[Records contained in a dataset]
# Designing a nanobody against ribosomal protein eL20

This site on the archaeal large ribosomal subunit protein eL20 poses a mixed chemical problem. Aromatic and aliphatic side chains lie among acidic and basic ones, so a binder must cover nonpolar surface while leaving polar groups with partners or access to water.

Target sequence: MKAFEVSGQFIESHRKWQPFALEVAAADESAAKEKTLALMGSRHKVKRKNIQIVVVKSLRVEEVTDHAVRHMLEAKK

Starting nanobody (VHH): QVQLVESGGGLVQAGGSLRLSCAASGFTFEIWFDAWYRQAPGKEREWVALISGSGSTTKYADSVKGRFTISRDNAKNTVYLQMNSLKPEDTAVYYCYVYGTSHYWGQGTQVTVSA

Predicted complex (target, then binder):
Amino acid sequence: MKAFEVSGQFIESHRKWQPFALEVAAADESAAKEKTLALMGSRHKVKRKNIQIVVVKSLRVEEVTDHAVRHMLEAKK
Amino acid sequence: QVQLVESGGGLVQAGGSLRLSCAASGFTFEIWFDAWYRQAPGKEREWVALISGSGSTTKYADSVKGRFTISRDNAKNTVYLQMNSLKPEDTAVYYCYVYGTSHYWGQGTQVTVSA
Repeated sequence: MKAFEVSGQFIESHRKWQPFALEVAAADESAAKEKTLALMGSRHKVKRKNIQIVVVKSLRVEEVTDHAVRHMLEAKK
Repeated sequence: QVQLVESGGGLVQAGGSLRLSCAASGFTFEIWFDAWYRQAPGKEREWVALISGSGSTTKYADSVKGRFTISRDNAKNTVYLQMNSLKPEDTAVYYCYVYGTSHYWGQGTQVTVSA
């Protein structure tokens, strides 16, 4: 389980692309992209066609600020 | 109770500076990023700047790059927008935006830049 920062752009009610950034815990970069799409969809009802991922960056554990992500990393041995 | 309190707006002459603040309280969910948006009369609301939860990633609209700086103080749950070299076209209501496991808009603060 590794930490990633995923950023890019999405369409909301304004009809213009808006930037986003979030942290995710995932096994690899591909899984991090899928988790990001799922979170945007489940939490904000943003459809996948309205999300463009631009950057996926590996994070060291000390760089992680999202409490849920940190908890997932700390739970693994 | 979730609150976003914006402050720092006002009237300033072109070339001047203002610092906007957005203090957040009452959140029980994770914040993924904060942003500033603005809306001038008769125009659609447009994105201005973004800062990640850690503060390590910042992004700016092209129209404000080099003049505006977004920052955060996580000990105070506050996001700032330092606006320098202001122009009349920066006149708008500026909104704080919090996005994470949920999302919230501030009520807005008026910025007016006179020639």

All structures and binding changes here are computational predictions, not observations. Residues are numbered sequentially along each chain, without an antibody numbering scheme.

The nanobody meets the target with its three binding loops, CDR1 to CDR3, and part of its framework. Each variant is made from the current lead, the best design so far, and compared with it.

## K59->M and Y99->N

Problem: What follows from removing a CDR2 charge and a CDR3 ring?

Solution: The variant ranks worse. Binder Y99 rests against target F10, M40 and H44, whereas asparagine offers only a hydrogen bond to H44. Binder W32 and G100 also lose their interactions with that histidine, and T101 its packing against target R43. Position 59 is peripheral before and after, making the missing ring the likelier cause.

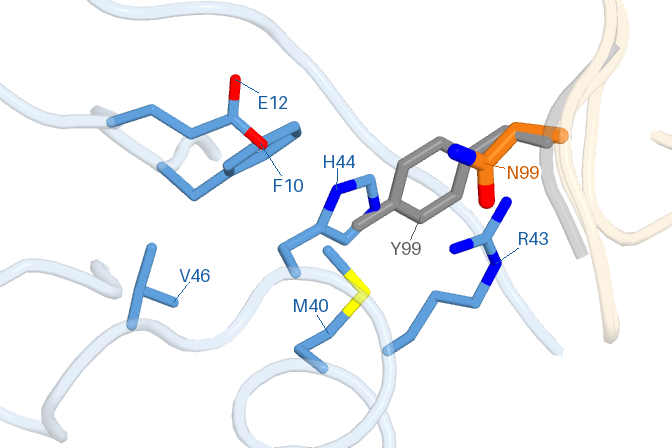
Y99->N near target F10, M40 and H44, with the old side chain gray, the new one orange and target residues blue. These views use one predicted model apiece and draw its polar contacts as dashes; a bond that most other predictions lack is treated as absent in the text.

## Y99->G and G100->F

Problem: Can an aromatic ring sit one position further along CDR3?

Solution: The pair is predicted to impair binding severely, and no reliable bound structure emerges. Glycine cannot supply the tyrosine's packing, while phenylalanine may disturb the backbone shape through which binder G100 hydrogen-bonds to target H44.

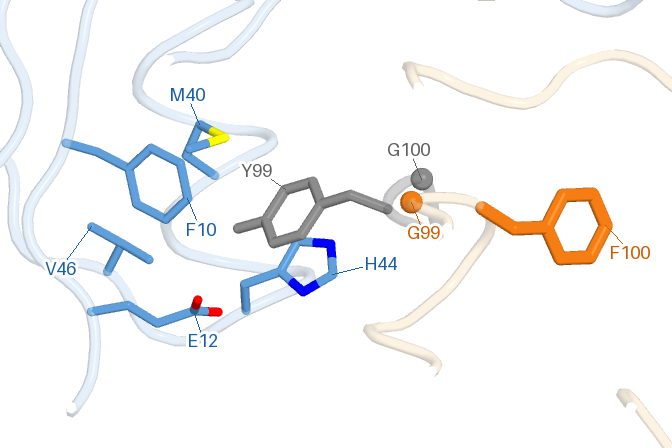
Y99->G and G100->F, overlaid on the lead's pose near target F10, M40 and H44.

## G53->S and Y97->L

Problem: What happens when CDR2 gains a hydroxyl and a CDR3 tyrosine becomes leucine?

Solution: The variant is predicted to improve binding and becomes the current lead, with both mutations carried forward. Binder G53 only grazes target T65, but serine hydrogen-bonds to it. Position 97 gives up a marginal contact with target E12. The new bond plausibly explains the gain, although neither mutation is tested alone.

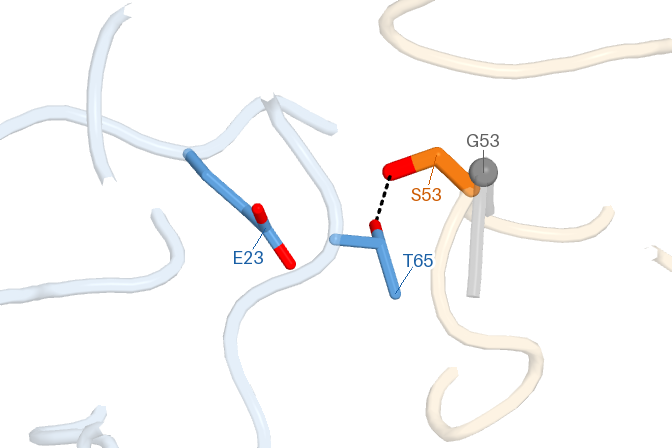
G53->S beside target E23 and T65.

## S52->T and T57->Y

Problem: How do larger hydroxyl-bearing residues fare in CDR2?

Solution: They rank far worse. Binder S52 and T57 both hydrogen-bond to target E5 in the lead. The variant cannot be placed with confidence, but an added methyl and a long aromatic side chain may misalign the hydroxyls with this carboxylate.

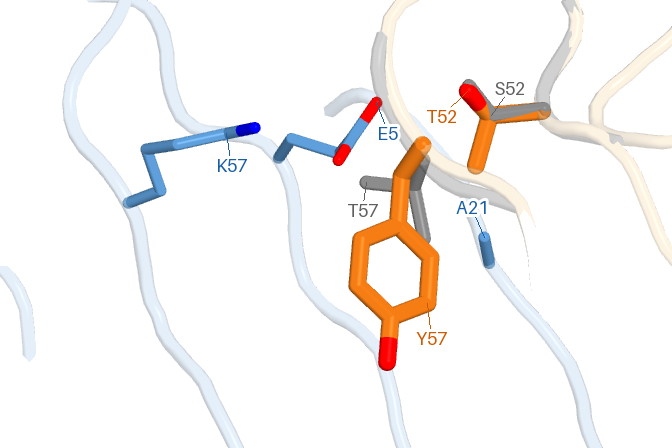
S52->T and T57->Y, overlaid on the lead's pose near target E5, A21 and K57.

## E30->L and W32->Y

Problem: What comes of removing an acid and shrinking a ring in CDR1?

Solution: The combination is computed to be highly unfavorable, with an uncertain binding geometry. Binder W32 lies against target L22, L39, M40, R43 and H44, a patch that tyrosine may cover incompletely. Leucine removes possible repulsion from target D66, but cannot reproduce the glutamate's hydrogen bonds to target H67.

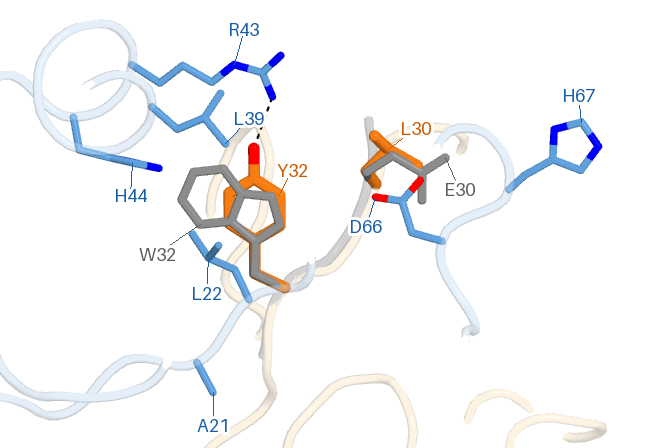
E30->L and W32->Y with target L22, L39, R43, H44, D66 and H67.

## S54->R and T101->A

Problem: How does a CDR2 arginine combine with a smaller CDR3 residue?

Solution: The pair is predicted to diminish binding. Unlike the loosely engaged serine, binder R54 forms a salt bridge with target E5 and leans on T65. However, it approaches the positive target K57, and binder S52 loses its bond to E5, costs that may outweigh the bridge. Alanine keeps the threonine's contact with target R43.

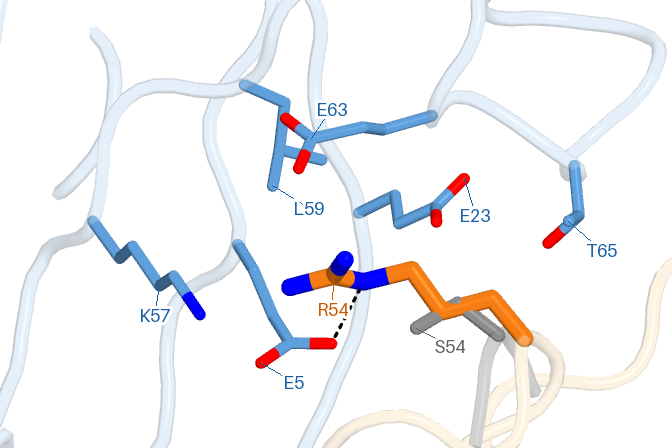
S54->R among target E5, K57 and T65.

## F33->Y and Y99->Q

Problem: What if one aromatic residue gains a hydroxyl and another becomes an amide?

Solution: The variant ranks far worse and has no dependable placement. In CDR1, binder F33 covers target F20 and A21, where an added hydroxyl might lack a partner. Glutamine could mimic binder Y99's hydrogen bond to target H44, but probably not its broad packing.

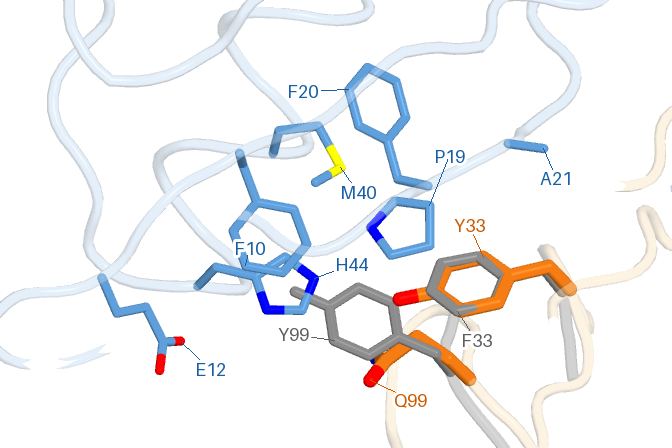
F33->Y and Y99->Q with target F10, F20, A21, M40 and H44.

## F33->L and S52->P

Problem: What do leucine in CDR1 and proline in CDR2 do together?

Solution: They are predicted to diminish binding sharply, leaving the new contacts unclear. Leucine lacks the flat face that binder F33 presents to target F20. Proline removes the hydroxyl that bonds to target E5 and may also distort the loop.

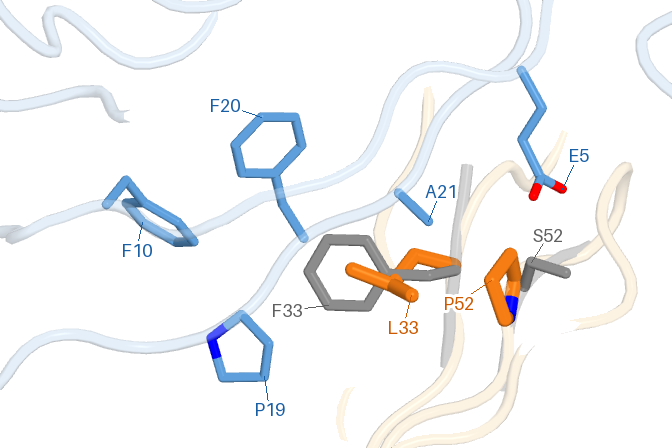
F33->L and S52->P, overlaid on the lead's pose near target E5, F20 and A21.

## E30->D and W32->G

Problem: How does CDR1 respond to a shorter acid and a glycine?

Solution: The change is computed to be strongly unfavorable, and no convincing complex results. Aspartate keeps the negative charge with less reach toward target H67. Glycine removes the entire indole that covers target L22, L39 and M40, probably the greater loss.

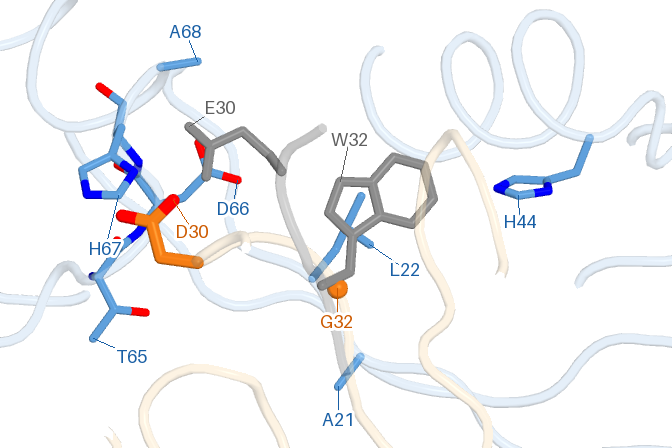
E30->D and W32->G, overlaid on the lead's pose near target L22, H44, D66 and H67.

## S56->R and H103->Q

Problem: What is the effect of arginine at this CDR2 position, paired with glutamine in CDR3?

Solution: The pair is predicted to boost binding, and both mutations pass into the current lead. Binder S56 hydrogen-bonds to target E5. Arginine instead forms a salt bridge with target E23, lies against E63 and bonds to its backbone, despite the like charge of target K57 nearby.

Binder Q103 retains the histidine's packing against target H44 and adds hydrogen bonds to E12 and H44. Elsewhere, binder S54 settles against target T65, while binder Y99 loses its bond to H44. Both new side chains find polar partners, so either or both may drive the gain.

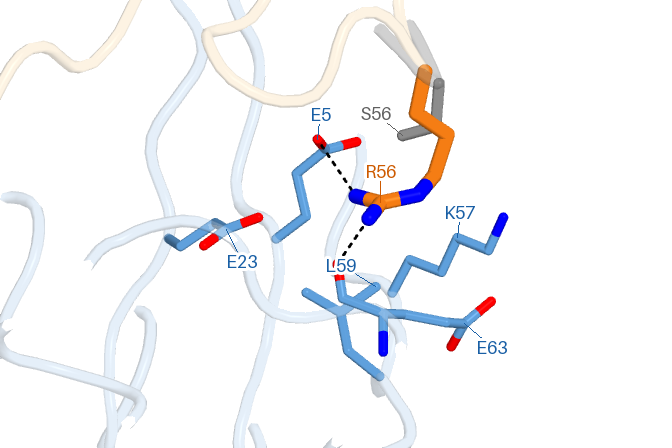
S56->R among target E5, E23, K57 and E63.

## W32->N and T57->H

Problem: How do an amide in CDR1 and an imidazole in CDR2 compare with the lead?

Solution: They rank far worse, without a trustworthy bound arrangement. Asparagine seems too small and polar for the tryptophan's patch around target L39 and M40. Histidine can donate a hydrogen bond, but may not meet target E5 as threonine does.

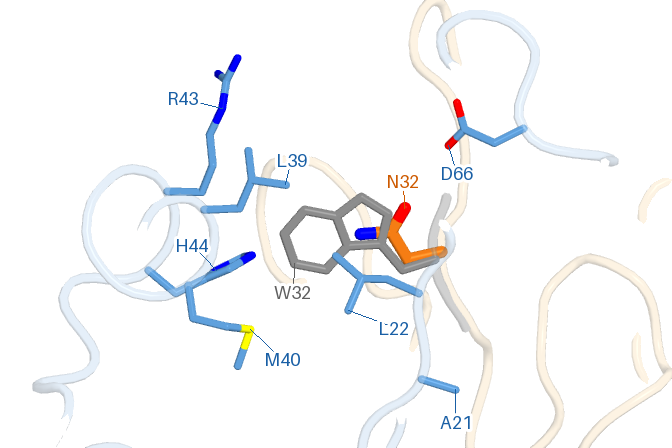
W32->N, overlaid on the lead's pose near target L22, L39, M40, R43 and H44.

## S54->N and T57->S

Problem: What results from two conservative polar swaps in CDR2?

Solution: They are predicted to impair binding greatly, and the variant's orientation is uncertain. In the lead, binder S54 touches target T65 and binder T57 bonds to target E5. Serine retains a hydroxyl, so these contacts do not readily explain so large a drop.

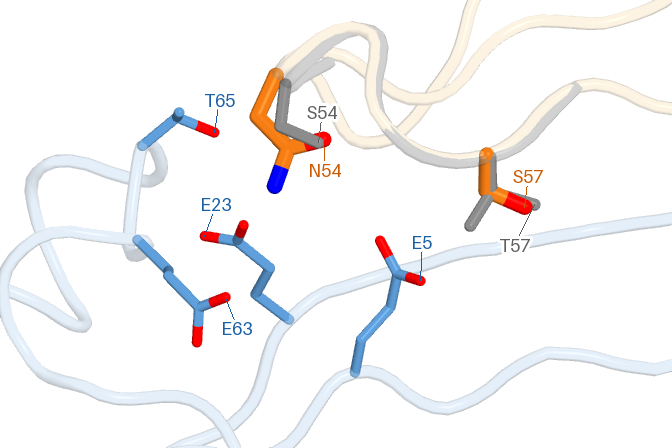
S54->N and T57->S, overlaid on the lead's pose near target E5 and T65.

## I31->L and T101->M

**Task**
Your answer must consist solely of the lines above between the line holding "## E30->L and W32->Y" and the line holding "Problem: What comes", inclusive, copied exactly.

**Solved problem**
## E30->L and W32->Y

Problem: What comes of removing an acid and shrinking a ring in CDR1?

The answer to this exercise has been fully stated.